正文 描紅(1 / 1)

上小學的時候,曾有過一學期的描紅經曆。下午上正課前,用二十分鍾將事先印在米字格裏的紅色漢字,用毛筆醮了墨汁描成黑色。主要是訓練我們正確握筆和用毛筆書寫點橫撇捺的能力。

因為是照著紅線描,所以稱為“描紅”。其實,隻描了大半學期,課程就被學校停了。對我而言,上描紅課有點麻煩。每天中午上學前要記住帶毛筆和墨汁。而那會兒,裝墨汁的小瓶,瓶蓋要麼總也擰不緊,要麼就被墨汁凝住了再也擰不開。而擰不緊的墨汁不是把書包染黑就是把衣服弄髒了,都很難洗掉。而我那會兒,因為家裏沒給我買墨汁,我隻能很討好地一路上給同學拿墨汁,以便上描紅課時借點墨,所以那樣的午後,我的手指通常是被墨汁染成黑色的,一擦汗,臉也是黑的。等上完描紅課,我便直奔學校後麵的池塘裏洗手洗臉洗毛筆,再順便喝點水。

那會兒,我八歲,上二年級。回頭想想,那池塘深不見底,隨時都可能滑下去再也上不來了。好在,鄉下的孩子不金貴,老師家長也都不太重視。但那一段描紅的經曆很難忘,因為對於年幼的我實在太麻煩了!

時隔三十年,我去安徽潛山縣天柱山旅遊,無意間又遇上了“描紅”。這是一次真正意義的描紅,要將主峰上的“中天一柱,孤立擎霄”八個大字,用紅色的油漆重新描一次。天柱山的主峰高聳入雲,海拔一千四百八十米,峭壁陡崖,無路可行。白居易有詩雲:天柱一峰擎日月,洞門千仞鎖雲雷。
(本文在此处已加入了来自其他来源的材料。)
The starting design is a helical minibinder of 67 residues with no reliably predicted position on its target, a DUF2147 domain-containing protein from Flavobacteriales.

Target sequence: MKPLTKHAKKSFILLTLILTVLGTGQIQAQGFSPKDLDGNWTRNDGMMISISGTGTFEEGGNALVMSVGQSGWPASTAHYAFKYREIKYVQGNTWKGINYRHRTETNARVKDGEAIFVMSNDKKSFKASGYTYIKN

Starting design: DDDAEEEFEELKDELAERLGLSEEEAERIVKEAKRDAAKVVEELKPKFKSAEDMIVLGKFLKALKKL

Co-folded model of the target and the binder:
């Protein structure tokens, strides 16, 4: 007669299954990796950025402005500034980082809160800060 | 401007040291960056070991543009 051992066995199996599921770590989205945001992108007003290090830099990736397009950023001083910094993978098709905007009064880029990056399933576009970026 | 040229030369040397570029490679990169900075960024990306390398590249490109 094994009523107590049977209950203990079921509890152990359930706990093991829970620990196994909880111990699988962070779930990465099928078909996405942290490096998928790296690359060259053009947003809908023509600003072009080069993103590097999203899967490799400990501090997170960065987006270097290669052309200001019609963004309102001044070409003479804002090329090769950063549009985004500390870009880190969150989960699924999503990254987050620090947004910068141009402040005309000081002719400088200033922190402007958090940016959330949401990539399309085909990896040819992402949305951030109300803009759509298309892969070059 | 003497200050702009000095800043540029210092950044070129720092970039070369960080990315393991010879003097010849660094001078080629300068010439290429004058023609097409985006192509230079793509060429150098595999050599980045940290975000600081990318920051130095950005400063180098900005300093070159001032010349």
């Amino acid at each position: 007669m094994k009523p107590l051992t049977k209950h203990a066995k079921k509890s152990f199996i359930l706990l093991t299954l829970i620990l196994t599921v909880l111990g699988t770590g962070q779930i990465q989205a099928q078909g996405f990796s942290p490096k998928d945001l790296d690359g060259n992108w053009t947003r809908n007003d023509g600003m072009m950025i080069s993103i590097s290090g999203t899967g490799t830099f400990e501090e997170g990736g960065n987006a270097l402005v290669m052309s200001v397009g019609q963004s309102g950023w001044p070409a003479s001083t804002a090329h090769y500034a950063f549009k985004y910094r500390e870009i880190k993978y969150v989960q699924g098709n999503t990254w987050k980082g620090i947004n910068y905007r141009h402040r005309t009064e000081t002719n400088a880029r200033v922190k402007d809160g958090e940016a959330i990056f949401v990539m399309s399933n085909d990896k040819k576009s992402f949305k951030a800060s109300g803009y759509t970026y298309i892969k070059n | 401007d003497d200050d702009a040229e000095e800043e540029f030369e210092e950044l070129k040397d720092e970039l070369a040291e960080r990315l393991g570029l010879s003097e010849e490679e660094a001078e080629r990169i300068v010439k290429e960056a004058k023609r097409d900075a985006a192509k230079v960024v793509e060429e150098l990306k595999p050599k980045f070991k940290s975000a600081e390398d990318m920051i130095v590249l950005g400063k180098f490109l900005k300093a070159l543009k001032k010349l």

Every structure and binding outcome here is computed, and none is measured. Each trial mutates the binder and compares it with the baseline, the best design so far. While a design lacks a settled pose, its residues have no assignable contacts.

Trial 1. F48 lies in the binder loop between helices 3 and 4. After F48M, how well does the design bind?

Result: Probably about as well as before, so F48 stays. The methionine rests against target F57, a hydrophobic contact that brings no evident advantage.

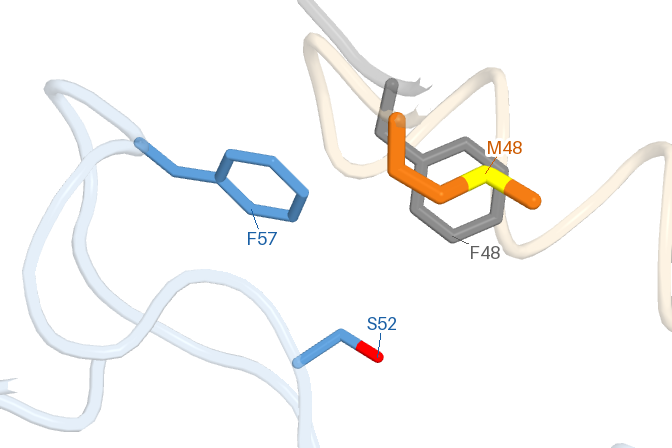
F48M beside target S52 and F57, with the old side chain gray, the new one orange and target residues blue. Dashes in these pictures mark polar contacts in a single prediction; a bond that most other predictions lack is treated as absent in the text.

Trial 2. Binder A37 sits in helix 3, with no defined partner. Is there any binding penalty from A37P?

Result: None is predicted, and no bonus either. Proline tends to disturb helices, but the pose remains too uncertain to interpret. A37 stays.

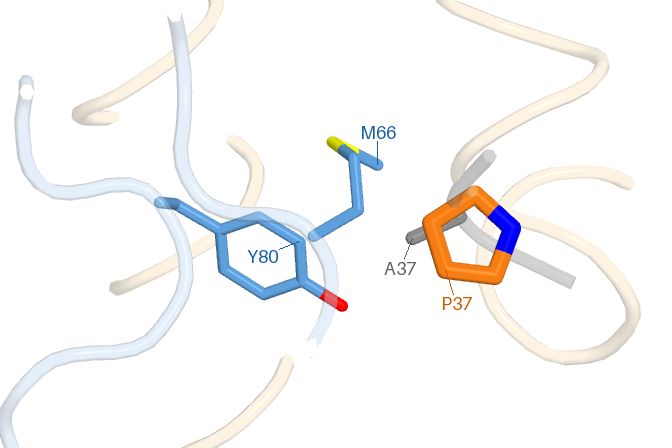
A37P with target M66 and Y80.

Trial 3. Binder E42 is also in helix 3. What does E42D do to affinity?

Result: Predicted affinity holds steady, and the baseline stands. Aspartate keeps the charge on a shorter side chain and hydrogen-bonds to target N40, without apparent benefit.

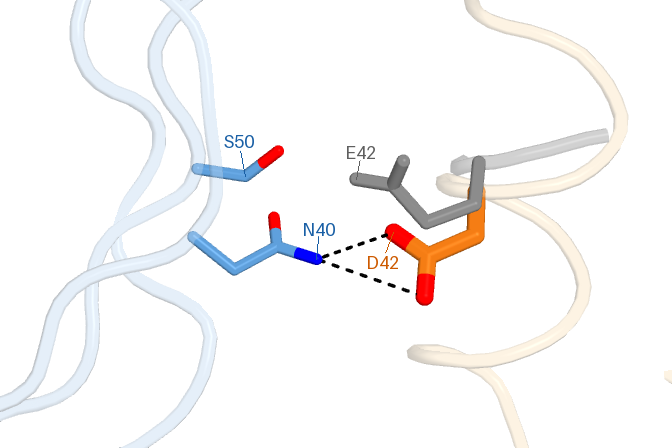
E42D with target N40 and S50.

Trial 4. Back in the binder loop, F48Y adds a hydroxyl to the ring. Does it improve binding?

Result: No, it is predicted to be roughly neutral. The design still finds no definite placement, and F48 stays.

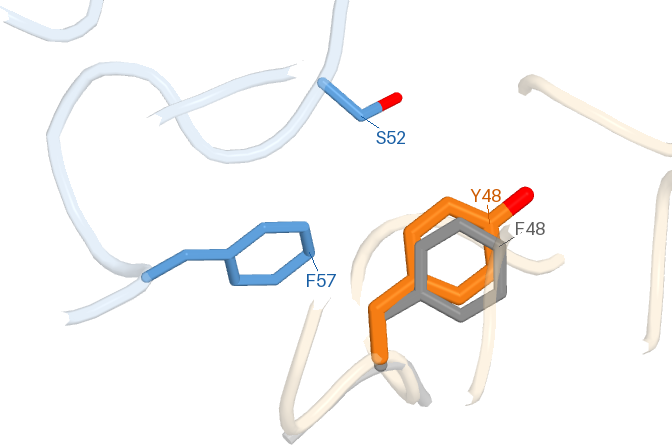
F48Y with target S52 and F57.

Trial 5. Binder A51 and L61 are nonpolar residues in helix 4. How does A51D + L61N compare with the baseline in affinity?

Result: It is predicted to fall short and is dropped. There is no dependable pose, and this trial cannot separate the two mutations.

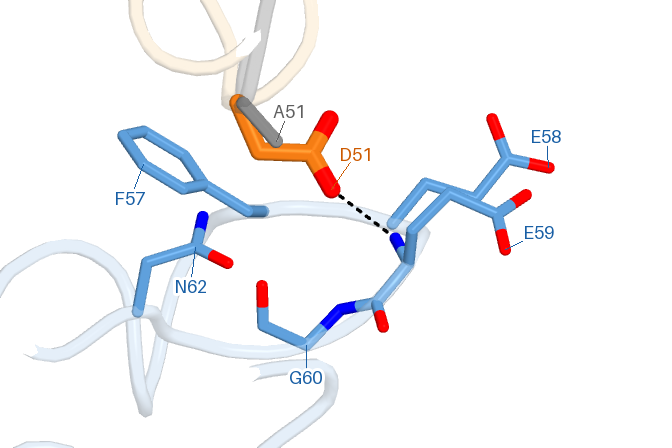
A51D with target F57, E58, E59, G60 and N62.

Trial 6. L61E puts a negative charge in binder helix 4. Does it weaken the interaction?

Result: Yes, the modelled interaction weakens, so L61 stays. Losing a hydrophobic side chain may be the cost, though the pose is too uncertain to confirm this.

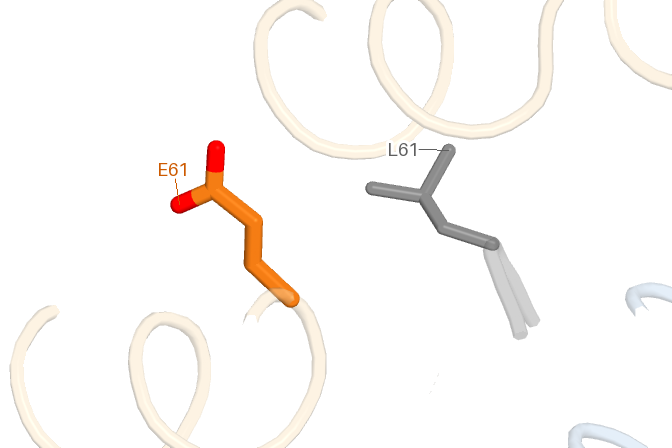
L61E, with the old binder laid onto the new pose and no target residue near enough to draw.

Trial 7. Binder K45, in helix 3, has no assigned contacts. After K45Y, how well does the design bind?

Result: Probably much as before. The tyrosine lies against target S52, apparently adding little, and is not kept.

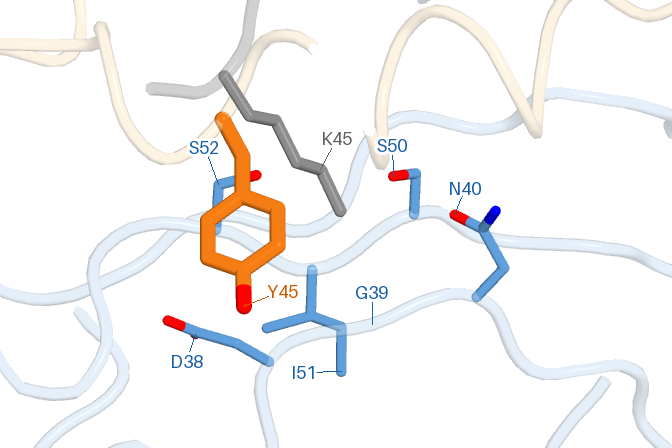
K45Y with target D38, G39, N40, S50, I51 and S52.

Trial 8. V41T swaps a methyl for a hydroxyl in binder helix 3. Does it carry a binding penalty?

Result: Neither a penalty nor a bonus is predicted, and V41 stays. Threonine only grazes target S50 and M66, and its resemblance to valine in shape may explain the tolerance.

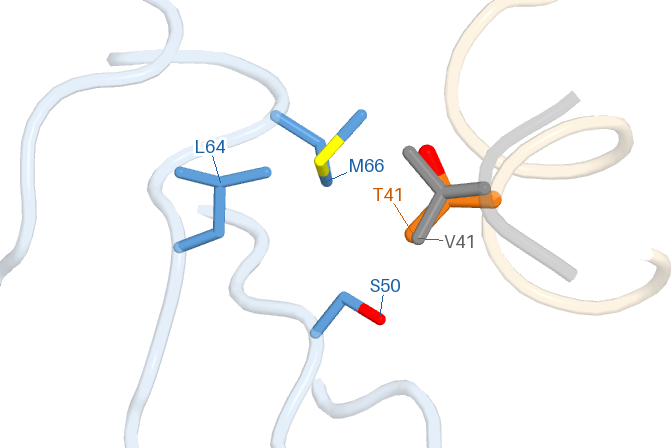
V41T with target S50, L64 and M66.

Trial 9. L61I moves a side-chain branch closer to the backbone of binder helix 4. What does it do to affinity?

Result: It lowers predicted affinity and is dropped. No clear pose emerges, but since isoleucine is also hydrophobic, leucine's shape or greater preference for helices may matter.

去這樣的峰巔上描紅,想想腿都發軟。可就在我沿山道走出神秘穀登上蓬萊峰的時候,對麵的天柱最高峰上突然閃出幾個紅影,那是登山描紅的“賀家兄弟”。他們在山巔振臂高呼,遊人在半山腰與他們一呼一應,整個山穀一下子人氣沸騰。據說,電視台正全程拍攝他們登山描紅的過程。

這賀家兄弟,是潛山縣人,世代為藥農,有祖傳的登山絕技。方圓幾百公裏,沒有他們登不上的山峰。平日裏,以采藥為生,兼做這樣幾年一次的山巔描紅工作。

想來,安徽境內黃山、九華山、天柱山上的崖壁石刻,就是由賀家先人鑿壁填紅而成。壯哉!他們集石匠、刻工、挑山工、藥師於一身,去常人想都不敢想的絕境,做常人望而興歎的文事,采世人百求不得之靈丹妙藥,而將生命懸於一石一鬆間。

也許,當初他們隻是為生計而冒險。可如今,我相信,他們已將征服山巔作為家族的榮耀,甚至是人類的榮耀。

當我們疲於跋涉,倦於攀登,想要倚石而坐,靜賞風景時,仰首處,那幾個醒目的大字,既是點睛也是撫慰,身心會為之一振。先人的高境,前輩的感言,是對山川的人文提升,也是對人生的深入領悟。而崖壁上的絕妙書法,既是曆史的見證,更是書藝的彰顯。

可實現這一切的,正是像賀家兄弟這樣身懷絕技又敬重文化的山民。而山巔上,常年風吹雨打,烈日暴曬,那些曾經嶄新的朱文,很快就斑剝了。

當地的朋友告訴我,天柱山主峰描紅,大約五年一次,今年,今天,我算是有幸一睹了。

作為風景遊覽地,主峰描紅已被列為文化行為,而這行為本身已成為一種象征,是民族喜慶的象征,是太平盛世風調雨順的象征,是人類不畏艱辛勇於攀登的象征。

其實,描紅本身是極簡單的事情,從孩童到翁媼,提筆皆可為。但將簡單的事情附加在高風險之上,一切就變得非同尋常了。而將非同尋常與文化相連接,那就意義非凡了,一不小心,將會名垂千古。當然,曆史垂青的不是描紅者,而是能與山川日月對話的描心人。